Once again, harvest the floating lipid droplet fraction using a bent blunt cannula from the top of the tube. Transfer the lipid droplets to a new 1.5 milliliter microfuge tube, and add 500 microliters of lipid droplet wash buffer. Then, spin the sample for 20 minutes at 21, 000 times g and four degrees Celsius.
Remove the subjacent wash buffer using a gel loading pipette tip, and repeat the washing step three times. After the final removal of the washing buffer, mix five microliters of lipid droplet fractions with 10 microliters of NP 40 lysis buffer for determination of the protein content. Incubate the sample on ice for one hour to inactivate the virus if working with infectious material.
At this point, the lipid droplet fractions can be stored at minus 20 degrees Celsius. Next, mix the volume that corresponds to at least 35 micrograms of protein with 4x loading dye. Incubate the mixture on ice for one hour to inactivate the virus if working with infectious material.
Boil the sample at 95 degrees Celsius for five minutes. Then, perform SDS-PAGE followed by Coomassie staining to prepare the sample for liquid chromatogrophy couple to tandem mass spectronomy as described in the text protocol. To analyze the lipid droplet purity, dilute aliquots of lipid droplet fractions, one to two, with NP 40 lysis buffer.
Dilute input control fractions one to ten with the same buffer. Incubate the samples on ice for one hour to inactivate the virus if working with infectious material. Next, determine the protein level with a detergent compatible protein assay.
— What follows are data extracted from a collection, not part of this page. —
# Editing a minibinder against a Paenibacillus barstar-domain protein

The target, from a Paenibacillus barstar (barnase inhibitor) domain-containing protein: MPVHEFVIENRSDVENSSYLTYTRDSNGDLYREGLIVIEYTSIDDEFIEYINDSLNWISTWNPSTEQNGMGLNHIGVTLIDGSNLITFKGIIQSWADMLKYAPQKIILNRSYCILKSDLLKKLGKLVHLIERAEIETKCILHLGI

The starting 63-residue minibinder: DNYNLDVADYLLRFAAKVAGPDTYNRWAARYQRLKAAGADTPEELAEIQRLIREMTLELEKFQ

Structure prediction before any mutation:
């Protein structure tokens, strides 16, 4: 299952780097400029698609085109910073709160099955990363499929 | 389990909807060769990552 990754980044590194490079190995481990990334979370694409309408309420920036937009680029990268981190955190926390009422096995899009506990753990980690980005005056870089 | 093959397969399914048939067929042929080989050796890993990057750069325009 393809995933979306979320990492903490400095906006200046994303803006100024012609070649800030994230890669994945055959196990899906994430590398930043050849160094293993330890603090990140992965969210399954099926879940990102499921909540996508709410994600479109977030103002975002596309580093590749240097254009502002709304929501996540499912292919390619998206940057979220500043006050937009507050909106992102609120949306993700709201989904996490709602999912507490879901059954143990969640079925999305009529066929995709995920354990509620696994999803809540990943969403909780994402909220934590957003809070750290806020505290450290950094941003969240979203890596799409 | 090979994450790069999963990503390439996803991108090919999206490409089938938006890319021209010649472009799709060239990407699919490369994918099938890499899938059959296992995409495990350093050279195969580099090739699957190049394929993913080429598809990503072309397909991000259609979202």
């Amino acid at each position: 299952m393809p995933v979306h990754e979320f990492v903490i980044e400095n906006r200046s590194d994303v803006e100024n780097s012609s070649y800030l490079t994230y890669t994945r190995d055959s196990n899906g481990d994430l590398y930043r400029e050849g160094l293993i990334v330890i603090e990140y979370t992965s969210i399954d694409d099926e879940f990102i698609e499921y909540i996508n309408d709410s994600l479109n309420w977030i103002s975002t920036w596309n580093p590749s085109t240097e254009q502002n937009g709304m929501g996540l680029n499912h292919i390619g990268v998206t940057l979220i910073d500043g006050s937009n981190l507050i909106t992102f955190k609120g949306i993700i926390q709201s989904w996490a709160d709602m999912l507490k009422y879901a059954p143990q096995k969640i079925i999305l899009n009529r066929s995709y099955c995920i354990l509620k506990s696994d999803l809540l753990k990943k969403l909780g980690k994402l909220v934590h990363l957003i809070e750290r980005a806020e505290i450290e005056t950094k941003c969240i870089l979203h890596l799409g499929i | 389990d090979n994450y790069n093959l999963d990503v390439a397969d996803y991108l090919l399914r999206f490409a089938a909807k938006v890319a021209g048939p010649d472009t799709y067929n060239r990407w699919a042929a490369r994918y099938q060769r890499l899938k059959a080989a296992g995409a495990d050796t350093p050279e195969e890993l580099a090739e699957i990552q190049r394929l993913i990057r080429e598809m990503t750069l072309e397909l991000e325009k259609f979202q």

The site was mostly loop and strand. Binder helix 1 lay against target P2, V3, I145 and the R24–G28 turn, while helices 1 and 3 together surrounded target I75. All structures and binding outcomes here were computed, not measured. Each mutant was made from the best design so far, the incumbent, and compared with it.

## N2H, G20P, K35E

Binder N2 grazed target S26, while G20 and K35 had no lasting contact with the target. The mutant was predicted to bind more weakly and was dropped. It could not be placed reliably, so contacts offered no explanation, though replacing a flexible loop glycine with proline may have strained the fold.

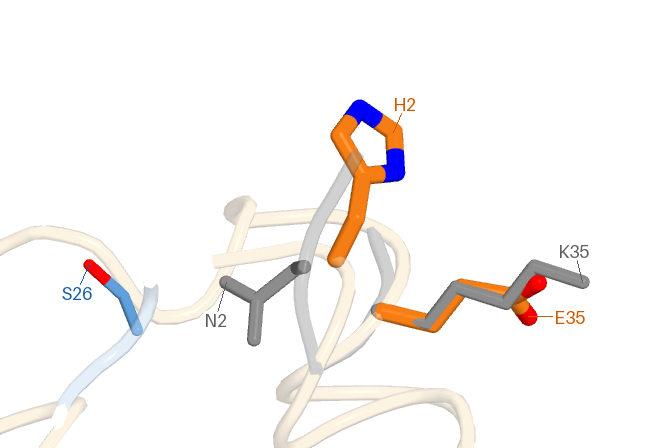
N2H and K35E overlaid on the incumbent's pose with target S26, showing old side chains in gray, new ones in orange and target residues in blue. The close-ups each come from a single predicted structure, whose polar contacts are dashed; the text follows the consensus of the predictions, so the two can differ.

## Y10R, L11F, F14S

Then, mix equal amount of protein with 6x sample buffer, and incubate the samples on ice for one hour to inactivate the virus if working with infectious material. Finally, proceed with SDS-PAGE, and transfer the proteins to onto a nitrocellulose membrane by tank blotting at 80 volts for 90 minutes. Shown here is a representative western blot analysis of post-nuclear and lipid droplet fractions.
The western blot clearly shows an enrichment that the lipid droplet marker proteins perilipin two and perilipin three in lipid droplet fractions, and the depletion of markers of other cellular compartments. Post-nuclear and lipid droplet fractions can be additionally analyzed by Coomassie blue and silver staining. This heat map illustrates the number of peptides and percentage of protein coverage of proteins identified in lipid droplet fractions of the analyzed cells.
The final heat map depicts how HCV infection changes the lipid droplet per diem. Enriched lipid droplet-associated proteins are indicated in red, and depleted lipid droplet-associated proteins are indicated in blue. The main advantage of this method is that we mix the cells prior isolation and prior lipid droplet isolation, and thus we can minimize errors that can happen during the cell lysis and during the isolation steps.